One of the most celebrated painters of the Spanish Golden Age, Bartolomé Esteban Murillo worked primarily in Seville, where he was born in December 1617, until his death in 1682. Well known for his religious paintings and his extraordinary depictions of street urchins, he was also an ingenious painter of portraits. This genre remains, however, the least studied aspect of his work. Inspired by the self-portraits in their holdings, New York’s Frick Collection and London’s National Gallery have co-organized a 2017–18 show that marks the 400th anniversary of this great artist’s birth. Murillo: The Self-Portraits is open at the Frick from November 1, 2017, through February 4, 2018, and moves on to the London institution for a showing from February 28 through May 21, 2018. The exhibition is jointly organized by the Frick’s Peter Jay Sharp Chief Curator Xavier F. Salomon and Letizia Treves, Curator of Later Italian, Spanish, and French 17th-Century Paintings, National Gallery.

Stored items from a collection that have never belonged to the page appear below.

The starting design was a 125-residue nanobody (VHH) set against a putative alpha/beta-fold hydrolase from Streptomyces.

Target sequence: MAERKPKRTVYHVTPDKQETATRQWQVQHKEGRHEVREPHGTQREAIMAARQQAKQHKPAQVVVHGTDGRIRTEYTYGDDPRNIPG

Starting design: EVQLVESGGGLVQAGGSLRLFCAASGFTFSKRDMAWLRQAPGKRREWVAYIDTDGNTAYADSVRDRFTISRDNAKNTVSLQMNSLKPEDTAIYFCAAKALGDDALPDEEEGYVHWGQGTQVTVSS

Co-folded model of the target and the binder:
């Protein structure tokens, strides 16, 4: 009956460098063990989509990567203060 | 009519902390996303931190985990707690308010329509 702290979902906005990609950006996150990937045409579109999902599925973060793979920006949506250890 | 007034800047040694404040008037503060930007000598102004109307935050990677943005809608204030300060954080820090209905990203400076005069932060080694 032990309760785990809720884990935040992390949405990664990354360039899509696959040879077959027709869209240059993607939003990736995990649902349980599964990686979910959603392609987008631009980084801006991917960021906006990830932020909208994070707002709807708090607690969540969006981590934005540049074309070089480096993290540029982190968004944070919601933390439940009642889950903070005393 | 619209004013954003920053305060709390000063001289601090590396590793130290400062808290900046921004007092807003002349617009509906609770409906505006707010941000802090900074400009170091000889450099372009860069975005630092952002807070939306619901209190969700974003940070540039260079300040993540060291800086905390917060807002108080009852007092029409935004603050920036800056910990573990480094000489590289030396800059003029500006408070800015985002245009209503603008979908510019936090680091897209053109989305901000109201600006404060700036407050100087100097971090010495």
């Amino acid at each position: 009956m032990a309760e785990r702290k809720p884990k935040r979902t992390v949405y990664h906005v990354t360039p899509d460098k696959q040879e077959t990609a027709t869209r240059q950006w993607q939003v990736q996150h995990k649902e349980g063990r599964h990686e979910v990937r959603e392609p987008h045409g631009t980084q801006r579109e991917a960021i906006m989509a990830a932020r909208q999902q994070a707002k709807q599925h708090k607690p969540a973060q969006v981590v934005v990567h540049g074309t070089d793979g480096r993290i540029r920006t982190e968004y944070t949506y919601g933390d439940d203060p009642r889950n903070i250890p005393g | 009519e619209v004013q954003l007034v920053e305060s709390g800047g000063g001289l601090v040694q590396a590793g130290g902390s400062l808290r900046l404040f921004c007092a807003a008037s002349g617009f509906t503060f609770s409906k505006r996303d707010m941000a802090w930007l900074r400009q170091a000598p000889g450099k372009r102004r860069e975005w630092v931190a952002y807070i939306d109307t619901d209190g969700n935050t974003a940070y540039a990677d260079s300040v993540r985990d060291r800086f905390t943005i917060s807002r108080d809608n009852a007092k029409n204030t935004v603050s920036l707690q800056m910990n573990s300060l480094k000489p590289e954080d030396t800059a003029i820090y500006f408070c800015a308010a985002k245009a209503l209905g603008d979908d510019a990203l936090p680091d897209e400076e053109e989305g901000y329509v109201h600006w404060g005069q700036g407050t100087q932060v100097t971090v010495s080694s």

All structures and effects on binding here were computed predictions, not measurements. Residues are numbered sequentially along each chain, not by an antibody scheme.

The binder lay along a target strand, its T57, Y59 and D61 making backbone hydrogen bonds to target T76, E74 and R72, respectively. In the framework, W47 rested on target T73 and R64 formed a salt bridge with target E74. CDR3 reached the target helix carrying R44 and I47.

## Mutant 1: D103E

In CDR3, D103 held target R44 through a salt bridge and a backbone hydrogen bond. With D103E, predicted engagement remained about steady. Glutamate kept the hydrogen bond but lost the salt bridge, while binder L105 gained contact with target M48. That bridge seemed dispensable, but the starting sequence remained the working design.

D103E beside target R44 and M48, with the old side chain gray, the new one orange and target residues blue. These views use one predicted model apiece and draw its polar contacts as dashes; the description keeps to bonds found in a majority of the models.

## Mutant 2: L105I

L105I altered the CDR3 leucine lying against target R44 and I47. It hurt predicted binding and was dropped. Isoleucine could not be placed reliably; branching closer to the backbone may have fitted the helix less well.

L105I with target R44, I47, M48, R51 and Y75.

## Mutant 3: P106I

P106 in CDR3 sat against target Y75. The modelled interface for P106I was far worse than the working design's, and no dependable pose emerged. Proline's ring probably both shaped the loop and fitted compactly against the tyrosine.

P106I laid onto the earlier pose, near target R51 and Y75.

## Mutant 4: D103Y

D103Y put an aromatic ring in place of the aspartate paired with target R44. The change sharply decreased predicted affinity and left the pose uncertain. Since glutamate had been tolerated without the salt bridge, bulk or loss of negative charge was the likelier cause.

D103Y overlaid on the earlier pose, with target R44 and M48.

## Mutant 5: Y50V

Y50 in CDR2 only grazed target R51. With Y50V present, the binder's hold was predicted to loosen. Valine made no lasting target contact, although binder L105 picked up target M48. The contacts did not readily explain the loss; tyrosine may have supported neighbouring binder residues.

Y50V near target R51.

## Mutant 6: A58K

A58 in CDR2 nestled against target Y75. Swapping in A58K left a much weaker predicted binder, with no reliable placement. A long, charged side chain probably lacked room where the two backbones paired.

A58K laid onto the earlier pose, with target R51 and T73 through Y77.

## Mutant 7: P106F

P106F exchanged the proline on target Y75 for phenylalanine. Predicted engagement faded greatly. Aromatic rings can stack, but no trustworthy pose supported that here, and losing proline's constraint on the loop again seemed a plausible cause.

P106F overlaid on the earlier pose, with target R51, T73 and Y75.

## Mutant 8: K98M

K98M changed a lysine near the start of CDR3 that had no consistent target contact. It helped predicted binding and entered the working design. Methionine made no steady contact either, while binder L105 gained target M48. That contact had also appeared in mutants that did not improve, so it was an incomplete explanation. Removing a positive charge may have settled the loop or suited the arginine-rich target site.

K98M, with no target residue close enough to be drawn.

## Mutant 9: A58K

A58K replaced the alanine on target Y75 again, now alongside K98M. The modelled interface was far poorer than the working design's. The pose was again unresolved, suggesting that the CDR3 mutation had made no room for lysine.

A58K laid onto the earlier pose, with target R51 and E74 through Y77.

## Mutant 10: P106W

In 1682, an inventory of the possessions of Gaspar Murillo, the painter’s son, lists the following: “Item. Another canvas of the portrait of Don Bartholome Murillo with its legend below and its frame completely gilded at three hundred reales. Item. Another portrait canvas of said Don Bartholome Murillo made by his own hand of a bar and a third with its frame of gilded adornments and half a cane bid on at three-hundred and seventy and five reales.” These two self-portraits are the only known images of the painter by his own hand. The first one, recently acquired by The Frick Collection, was painted about 1650–55, while the second, now in The National Gallery, London, is from about 1670. The two portraits have not been seen together since at least the early eighteenth century.
To provide context to these canvases, the exhibition also features a group of fifteen other works on loan from international private and public collections. These include paintings of other sitters by Murillo, as well as later reproductions of the two paintings that reflect their fame in Europe. A catalogue published by the Frick in association with Yale University Press investigates the history of the two paintings and their prestigious provenances in France and England.

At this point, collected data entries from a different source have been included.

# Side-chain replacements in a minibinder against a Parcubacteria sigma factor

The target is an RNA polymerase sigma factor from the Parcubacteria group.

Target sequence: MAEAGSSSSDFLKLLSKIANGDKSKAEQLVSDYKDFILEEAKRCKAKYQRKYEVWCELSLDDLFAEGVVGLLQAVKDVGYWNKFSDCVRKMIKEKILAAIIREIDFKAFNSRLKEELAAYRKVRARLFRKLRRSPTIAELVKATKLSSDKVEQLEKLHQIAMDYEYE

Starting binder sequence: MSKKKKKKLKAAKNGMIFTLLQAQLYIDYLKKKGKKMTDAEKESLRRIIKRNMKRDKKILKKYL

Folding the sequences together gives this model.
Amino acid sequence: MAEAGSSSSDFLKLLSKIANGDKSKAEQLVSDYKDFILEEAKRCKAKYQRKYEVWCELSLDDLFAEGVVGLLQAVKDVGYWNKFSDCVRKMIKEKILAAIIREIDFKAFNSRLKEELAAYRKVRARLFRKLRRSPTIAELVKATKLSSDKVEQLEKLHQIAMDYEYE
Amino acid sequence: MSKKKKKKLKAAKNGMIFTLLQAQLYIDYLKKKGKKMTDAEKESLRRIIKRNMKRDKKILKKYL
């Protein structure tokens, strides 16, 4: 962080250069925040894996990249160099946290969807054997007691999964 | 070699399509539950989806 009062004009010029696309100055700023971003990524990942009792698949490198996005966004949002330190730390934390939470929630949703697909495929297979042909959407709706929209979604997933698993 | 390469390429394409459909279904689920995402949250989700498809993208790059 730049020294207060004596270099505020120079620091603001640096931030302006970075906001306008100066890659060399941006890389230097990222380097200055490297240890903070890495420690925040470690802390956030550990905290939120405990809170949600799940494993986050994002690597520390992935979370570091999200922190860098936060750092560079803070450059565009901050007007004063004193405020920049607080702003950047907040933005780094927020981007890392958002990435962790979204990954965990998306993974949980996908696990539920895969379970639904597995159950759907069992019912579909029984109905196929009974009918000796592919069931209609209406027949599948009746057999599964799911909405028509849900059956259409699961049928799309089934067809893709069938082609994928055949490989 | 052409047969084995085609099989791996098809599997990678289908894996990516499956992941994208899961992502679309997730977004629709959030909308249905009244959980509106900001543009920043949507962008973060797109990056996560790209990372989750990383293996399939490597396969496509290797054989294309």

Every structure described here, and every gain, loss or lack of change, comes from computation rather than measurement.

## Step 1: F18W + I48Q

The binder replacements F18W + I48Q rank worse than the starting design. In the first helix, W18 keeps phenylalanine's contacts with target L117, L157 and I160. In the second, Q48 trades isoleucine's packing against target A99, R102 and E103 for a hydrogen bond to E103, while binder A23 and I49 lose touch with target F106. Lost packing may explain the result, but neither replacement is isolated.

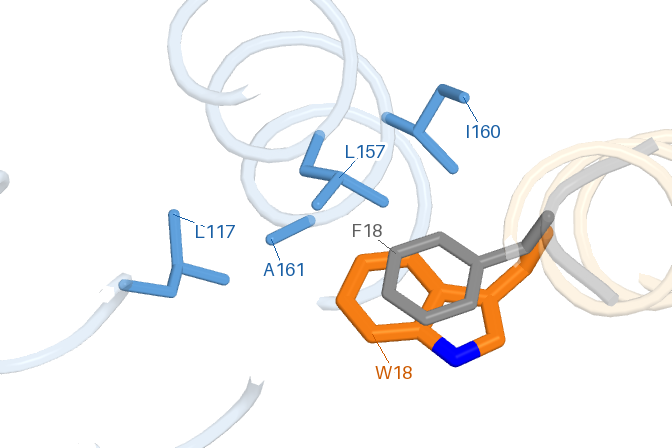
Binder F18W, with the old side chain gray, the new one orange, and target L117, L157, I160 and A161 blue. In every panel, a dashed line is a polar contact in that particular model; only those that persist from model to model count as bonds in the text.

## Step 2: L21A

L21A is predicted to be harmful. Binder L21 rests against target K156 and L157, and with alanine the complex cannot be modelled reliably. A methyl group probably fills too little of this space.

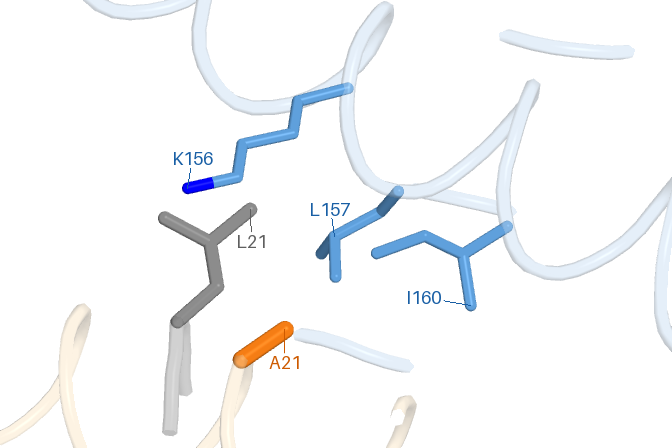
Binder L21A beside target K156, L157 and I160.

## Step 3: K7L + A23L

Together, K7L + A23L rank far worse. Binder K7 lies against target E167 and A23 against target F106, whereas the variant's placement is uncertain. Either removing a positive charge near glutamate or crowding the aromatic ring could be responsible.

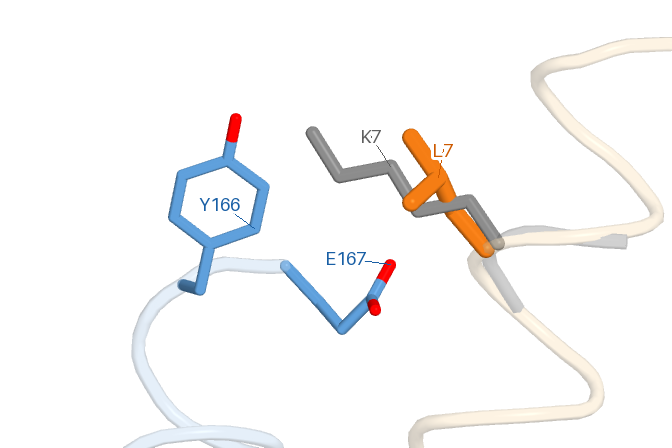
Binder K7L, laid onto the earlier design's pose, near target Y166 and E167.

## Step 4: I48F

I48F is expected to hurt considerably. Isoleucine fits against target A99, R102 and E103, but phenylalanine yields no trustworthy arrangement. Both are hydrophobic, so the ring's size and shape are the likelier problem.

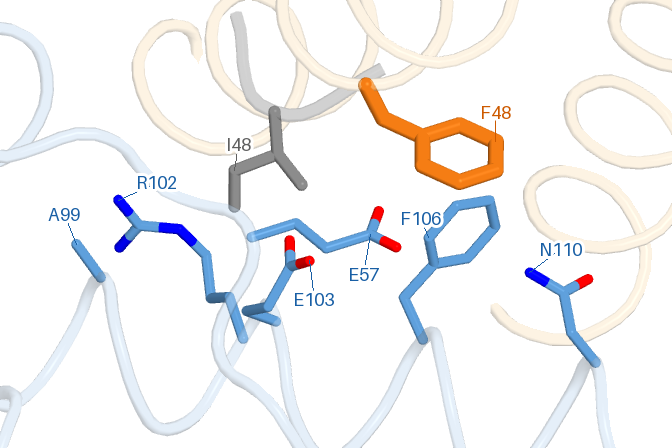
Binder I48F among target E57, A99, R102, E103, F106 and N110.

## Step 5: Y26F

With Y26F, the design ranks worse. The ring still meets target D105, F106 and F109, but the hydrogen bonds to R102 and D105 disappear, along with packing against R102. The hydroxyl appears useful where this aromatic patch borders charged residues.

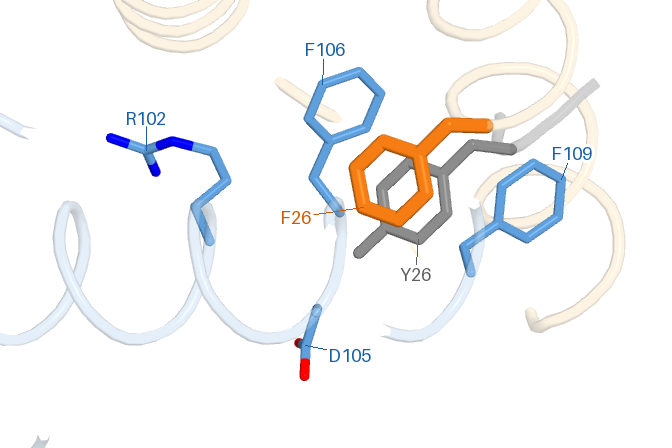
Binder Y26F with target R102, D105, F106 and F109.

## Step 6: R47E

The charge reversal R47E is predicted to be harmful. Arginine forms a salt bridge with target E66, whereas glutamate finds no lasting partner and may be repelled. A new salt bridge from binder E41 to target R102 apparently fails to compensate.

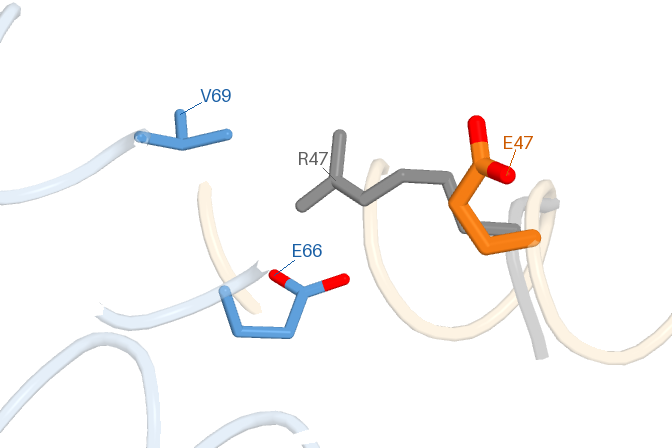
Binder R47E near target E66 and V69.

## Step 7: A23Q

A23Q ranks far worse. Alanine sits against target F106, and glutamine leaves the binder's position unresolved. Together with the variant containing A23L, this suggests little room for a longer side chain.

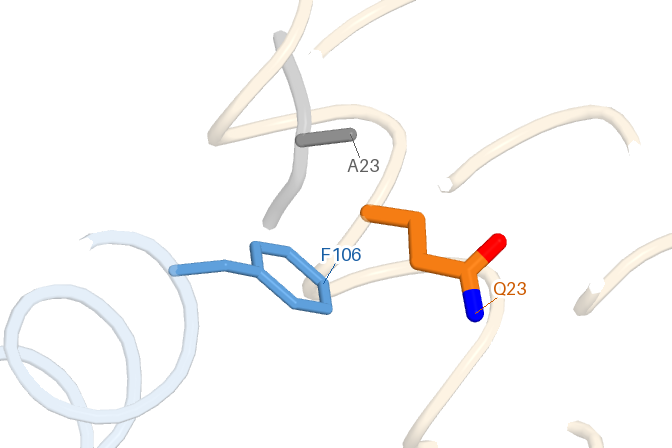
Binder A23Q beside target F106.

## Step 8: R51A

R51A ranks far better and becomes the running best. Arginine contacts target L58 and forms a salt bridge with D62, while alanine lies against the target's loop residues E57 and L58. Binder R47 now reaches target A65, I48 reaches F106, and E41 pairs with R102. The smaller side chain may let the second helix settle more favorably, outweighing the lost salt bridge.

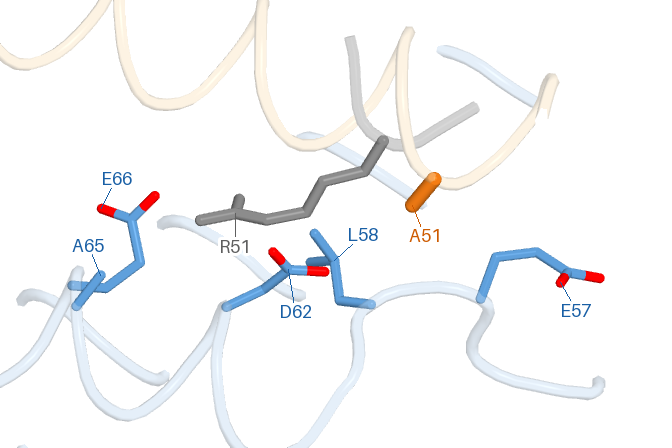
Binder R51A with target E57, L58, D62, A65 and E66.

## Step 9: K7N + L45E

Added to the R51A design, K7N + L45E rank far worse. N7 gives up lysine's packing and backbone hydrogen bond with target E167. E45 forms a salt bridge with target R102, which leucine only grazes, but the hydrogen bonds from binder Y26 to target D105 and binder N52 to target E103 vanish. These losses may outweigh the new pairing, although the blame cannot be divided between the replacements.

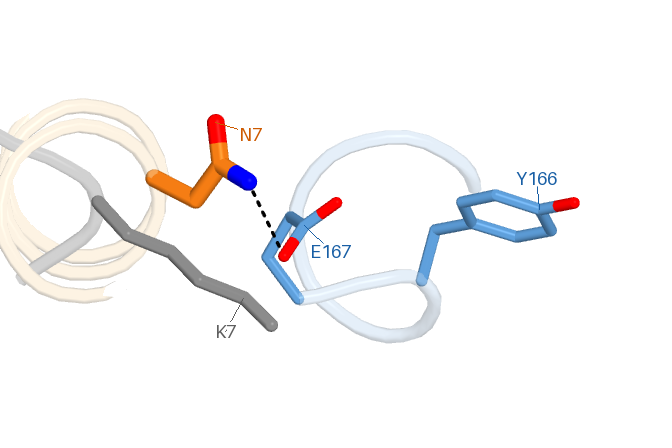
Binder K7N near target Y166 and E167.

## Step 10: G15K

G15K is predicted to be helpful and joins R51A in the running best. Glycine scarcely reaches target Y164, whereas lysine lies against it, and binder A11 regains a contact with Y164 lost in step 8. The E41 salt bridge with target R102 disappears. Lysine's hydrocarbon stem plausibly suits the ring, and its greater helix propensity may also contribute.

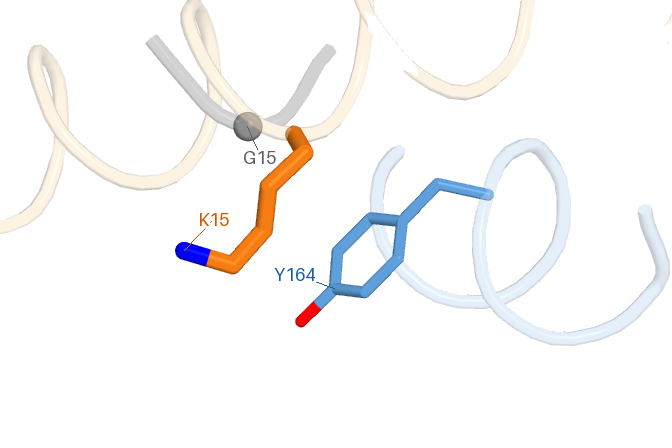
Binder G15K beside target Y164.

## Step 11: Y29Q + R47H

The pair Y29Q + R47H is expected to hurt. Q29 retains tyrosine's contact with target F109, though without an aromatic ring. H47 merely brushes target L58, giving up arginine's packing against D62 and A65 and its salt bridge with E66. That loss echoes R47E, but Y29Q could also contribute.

Comments Xavier F. Salomon, “As an American collector, Henry Clay Frick had a particular taste for Spanish painting, which is reflected today in our galleries. In 2014, Mrs. Henry Clay Frick II gave the museum the first of these paintings acquired by Mr. Frick, Murillo’s Self-Portrait. We have subsequently enjoyed uniting it with works he purchased in the early years of the twentieth century, masterpieces by El Greco, Velázquez and Goya. The painting was also sent to the conservation department of the Metropolitan Museum so that it could undergo conservation and its first major technical study. We look forward to sharing those findings, through an exhibition that will reintroduce our important acquisition with new audiences in both New York and London.”